En esta columna intento cazar lo mejor de agosto para el disfrute y así, de camino, sacudirnos esta polvareda de pesadumbre que nos rodea. Porque, si no lo ha notado, abunda a nuestro alrededor artículos amargos y de denuncia enconada. Para la izquierda especialmente está siendo el verano del repliegue. El cambio se aproxima lento e inexorable y quien no ha salvado antes la honestidad crítica, se adentra en callejones sin salida de los que solo saldrá con gallardías de última hora. Con estas circunstancias hay que recordar aquello que dicen los cinéfilos, que es más fácil hacer drama que buena comedia. Yo estoy convencido de una plenitud no solo de temporada sino de por vida.
La plenitud requiere, en todo caso, saberse soberano del pensamiento desde la unidad fundamental que todo concepto reclama. Hay que pulverizar esas menudencias de la polarización y de la fragmentariedad en la plurinada. Y para atraparla en una columna como esta, hay que salir y vivir. Y por eso yo he salido a la frutería y me he comprado una sandía.
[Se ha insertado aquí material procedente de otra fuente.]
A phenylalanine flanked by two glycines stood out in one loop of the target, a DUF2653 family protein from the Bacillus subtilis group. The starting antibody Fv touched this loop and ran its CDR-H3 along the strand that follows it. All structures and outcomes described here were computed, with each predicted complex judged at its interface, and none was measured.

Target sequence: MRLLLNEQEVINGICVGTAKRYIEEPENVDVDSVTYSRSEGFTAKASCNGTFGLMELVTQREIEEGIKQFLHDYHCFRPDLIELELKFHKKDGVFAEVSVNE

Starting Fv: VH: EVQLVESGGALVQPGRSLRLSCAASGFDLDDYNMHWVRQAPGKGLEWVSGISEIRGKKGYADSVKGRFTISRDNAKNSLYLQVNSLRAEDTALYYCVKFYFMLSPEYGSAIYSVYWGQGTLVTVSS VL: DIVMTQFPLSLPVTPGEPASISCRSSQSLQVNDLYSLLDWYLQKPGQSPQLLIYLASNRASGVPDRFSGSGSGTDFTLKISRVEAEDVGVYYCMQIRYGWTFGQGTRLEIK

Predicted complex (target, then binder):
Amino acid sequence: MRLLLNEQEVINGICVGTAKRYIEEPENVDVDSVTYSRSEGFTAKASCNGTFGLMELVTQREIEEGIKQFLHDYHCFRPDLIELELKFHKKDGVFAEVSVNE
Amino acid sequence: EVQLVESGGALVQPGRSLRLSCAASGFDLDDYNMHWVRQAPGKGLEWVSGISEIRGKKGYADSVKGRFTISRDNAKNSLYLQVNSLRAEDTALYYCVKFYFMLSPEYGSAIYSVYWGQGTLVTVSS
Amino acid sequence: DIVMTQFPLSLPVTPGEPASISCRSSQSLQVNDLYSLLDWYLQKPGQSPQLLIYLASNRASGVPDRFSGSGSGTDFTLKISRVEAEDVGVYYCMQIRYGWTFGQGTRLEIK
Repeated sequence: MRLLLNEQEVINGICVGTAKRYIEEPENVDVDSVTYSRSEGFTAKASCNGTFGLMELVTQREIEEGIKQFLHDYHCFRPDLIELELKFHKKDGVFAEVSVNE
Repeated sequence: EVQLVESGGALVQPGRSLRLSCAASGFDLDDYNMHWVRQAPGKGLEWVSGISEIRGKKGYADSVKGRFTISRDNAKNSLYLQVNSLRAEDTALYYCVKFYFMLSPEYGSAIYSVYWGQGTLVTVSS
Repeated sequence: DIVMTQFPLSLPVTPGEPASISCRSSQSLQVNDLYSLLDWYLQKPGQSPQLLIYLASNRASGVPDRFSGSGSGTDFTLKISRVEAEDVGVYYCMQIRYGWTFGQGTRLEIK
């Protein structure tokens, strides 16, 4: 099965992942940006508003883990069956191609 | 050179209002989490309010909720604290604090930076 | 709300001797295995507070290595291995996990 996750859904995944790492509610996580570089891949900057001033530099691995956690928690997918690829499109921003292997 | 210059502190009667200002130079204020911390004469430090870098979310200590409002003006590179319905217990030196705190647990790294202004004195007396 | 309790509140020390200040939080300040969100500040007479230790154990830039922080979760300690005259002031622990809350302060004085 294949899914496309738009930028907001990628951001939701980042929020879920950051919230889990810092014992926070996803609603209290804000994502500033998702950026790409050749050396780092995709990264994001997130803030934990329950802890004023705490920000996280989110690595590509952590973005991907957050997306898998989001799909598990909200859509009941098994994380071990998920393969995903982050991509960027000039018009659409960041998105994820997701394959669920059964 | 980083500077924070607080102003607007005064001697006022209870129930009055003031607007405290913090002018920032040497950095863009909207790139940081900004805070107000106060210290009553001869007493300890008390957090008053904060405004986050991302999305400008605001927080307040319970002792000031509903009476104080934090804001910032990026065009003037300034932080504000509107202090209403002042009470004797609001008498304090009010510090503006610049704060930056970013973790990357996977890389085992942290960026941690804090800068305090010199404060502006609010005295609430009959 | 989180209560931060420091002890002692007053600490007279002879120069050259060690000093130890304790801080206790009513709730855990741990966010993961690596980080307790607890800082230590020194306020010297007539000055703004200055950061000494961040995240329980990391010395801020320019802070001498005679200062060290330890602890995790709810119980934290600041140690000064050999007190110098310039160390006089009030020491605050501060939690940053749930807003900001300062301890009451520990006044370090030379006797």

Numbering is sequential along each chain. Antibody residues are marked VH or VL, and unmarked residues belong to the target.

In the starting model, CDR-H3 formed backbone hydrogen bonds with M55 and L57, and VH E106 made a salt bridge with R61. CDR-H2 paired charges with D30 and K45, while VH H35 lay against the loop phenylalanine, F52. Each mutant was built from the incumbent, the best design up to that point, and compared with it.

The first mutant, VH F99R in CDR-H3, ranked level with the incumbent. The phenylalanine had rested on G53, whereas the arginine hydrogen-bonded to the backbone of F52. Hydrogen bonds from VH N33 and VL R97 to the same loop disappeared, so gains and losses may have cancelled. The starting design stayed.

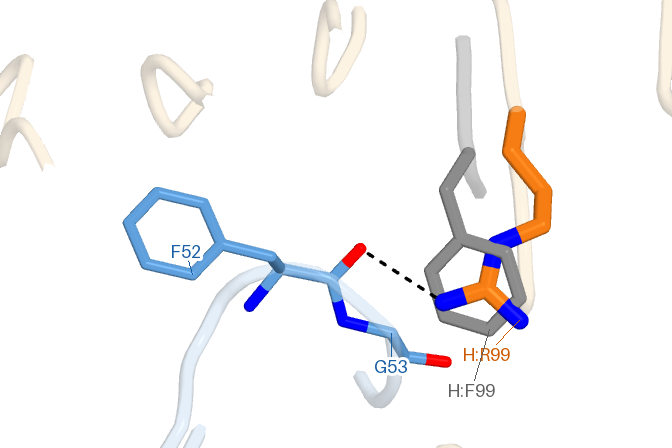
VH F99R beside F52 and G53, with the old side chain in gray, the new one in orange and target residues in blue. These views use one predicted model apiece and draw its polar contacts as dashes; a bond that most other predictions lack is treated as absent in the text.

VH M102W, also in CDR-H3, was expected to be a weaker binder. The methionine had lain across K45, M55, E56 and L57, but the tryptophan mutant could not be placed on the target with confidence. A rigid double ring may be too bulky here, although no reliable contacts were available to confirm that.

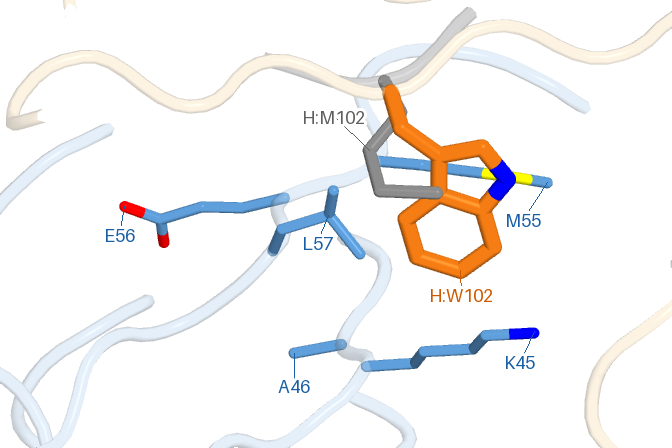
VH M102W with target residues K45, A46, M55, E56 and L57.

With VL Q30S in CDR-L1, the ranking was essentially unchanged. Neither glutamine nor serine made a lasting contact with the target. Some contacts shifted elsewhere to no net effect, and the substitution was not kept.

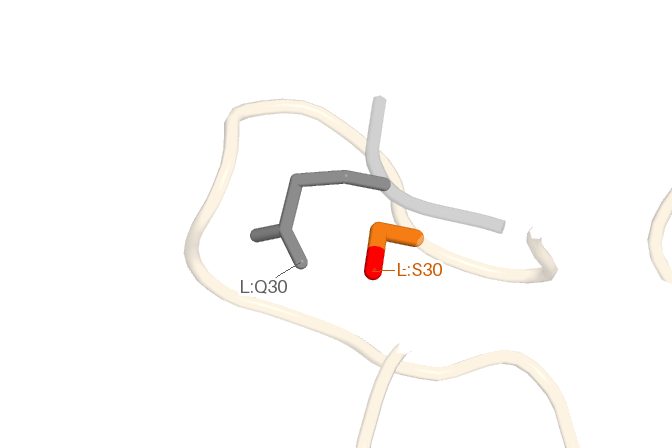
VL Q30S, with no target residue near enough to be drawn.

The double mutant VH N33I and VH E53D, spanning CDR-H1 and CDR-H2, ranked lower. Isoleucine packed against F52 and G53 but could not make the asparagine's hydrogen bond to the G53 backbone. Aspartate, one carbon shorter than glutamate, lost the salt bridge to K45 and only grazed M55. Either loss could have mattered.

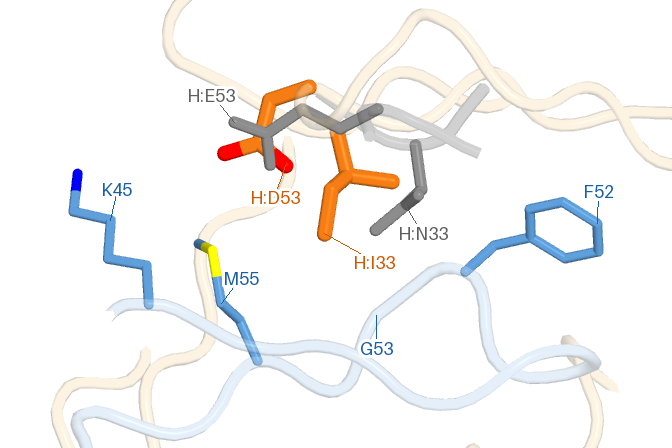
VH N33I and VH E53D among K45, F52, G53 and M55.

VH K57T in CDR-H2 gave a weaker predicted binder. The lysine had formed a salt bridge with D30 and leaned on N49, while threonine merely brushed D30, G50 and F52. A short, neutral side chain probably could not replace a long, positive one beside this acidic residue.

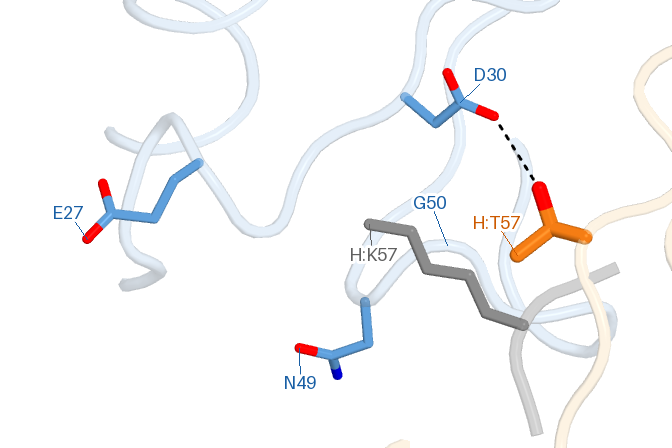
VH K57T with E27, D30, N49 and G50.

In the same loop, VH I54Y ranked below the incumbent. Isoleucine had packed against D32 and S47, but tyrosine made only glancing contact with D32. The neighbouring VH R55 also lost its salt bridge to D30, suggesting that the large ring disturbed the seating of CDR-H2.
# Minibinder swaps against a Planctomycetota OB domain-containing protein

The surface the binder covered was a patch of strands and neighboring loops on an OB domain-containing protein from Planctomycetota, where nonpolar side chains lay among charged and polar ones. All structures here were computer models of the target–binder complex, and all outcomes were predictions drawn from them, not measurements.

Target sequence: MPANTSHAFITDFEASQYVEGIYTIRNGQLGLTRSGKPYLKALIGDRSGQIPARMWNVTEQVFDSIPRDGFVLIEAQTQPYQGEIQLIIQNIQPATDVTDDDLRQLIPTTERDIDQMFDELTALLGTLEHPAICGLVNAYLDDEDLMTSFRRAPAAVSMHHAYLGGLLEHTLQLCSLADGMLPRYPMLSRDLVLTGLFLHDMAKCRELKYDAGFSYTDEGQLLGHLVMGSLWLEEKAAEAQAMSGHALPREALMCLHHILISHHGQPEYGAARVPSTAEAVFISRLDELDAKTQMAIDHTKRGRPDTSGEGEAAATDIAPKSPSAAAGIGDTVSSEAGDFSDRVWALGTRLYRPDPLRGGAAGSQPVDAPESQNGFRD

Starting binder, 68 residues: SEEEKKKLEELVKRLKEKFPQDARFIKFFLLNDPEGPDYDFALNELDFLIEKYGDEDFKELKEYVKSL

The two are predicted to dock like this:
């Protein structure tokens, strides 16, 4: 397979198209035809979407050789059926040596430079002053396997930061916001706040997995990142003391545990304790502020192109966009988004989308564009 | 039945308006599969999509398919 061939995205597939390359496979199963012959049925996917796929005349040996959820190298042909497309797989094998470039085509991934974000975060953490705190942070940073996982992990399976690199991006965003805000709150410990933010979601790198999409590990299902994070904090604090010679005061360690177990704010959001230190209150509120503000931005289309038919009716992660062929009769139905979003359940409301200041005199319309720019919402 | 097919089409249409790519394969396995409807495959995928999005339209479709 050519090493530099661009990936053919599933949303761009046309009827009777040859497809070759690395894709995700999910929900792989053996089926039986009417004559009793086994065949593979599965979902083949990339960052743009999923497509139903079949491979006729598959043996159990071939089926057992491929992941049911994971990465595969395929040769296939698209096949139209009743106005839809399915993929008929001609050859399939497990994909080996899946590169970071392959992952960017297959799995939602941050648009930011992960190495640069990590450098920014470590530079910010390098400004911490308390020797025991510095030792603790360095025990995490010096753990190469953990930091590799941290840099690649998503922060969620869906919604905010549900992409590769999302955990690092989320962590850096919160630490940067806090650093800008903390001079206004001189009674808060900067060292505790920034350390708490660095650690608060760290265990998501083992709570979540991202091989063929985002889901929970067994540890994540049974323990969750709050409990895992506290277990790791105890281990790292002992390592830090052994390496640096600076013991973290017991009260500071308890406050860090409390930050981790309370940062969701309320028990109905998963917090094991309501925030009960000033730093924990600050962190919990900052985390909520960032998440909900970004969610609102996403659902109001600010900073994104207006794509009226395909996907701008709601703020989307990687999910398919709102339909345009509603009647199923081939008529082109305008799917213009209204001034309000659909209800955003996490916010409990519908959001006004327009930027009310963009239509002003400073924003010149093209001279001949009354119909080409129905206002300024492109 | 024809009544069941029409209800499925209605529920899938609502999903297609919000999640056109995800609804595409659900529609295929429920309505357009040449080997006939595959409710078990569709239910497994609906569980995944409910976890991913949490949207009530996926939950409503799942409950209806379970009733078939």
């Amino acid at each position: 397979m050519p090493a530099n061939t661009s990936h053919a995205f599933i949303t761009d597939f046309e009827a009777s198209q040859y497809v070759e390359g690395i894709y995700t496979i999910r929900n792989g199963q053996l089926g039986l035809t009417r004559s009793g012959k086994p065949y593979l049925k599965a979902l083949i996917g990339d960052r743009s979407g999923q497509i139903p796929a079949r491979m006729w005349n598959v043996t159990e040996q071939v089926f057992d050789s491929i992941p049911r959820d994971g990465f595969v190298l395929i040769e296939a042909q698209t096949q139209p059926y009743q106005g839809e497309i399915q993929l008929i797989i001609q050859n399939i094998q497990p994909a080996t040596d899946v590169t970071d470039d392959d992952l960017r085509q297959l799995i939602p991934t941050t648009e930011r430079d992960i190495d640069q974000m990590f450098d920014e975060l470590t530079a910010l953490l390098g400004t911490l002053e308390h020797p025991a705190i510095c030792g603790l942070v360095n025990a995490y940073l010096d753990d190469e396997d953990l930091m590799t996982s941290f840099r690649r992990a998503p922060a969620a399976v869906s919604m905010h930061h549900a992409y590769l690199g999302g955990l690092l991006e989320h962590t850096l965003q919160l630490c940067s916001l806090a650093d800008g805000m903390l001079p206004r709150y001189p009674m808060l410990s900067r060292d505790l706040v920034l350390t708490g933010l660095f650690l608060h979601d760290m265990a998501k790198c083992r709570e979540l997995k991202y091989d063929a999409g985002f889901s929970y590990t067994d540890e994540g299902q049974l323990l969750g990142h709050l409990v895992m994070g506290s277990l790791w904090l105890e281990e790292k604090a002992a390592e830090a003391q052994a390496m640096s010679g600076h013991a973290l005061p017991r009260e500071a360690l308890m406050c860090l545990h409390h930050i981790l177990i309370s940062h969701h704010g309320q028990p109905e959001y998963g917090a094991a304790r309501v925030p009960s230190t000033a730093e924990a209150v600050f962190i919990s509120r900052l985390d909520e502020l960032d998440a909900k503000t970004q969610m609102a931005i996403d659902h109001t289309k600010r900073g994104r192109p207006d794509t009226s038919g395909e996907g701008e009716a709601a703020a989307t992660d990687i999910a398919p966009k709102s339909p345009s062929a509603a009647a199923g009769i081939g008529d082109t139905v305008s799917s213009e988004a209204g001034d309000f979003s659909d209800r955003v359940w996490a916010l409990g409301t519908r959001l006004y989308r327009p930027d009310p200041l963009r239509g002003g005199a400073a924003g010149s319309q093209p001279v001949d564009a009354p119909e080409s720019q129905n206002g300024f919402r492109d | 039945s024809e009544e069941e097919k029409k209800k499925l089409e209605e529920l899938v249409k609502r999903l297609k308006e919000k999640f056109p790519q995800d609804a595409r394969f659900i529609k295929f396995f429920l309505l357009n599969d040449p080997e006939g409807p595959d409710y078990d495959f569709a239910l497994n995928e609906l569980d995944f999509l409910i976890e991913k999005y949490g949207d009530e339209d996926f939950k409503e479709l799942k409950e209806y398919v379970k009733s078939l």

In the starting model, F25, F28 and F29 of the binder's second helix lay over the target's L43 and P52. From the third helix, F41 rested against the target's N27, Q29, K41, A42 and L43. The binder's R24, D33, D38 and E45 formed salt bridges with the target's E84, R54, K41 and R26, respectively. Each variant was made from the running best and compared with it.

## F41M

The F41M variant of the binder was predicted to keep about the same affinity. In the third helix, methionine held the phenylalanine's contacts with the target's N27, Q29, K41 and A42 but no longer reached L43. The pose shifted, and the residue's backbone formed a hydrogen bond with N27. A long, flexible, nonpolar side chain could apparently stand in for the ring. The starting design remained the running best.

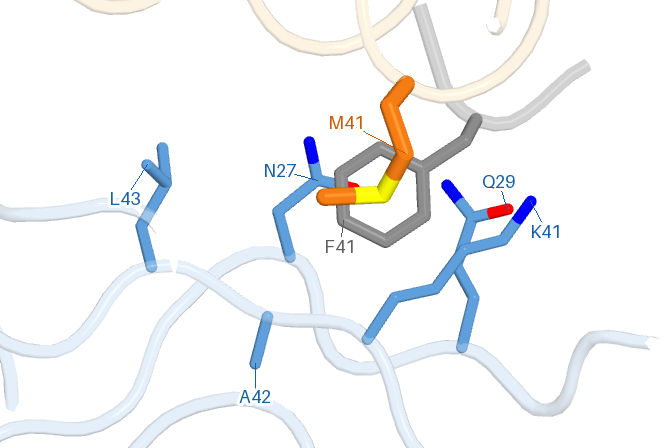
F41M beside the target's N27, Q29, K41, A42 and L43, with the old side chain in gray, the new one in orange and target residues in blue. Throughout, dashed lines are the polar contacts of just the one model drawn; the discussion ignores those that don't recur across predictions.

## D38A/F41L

Efectivamente, me dejé de helados y de su efímera consistencia. Fui derechito a la frutería para comprar una sandía gorda. Me la llevé bajo el brazo a casa tan feliz como un niño con su pelota nueva. La dejé en el suelo en un punto fresco de la cocina. Dormí la siesta bajo el ventilador de aspas solo para despertarme aletargado y hacer que sus efectos fueran exponenciales.
Así, parsimoniosamente, me lavé la cara y, acto seguido, agarré la sandía con una mano y un cuchillo melonero con la otra. La coloqué en lo alto de la mesa. Le clavé el cuchillo y conforme lo bajaba abriendo su corteza crujía y se resquebrajaba como una falla del terreno. Las papilas gustativas y el sistema nervioso todo se excitaban con un margen de aceleración enorme. Tajada a tajada fui menguando su volumen. Cómo es posible tal espectáculo de perfección esférica, contraste externo e interno, dulzor infinito y zumo que me resbalaba por barbilla, cuello y manos. Sin moralismos, la devoré. Qué plenitud, amigo.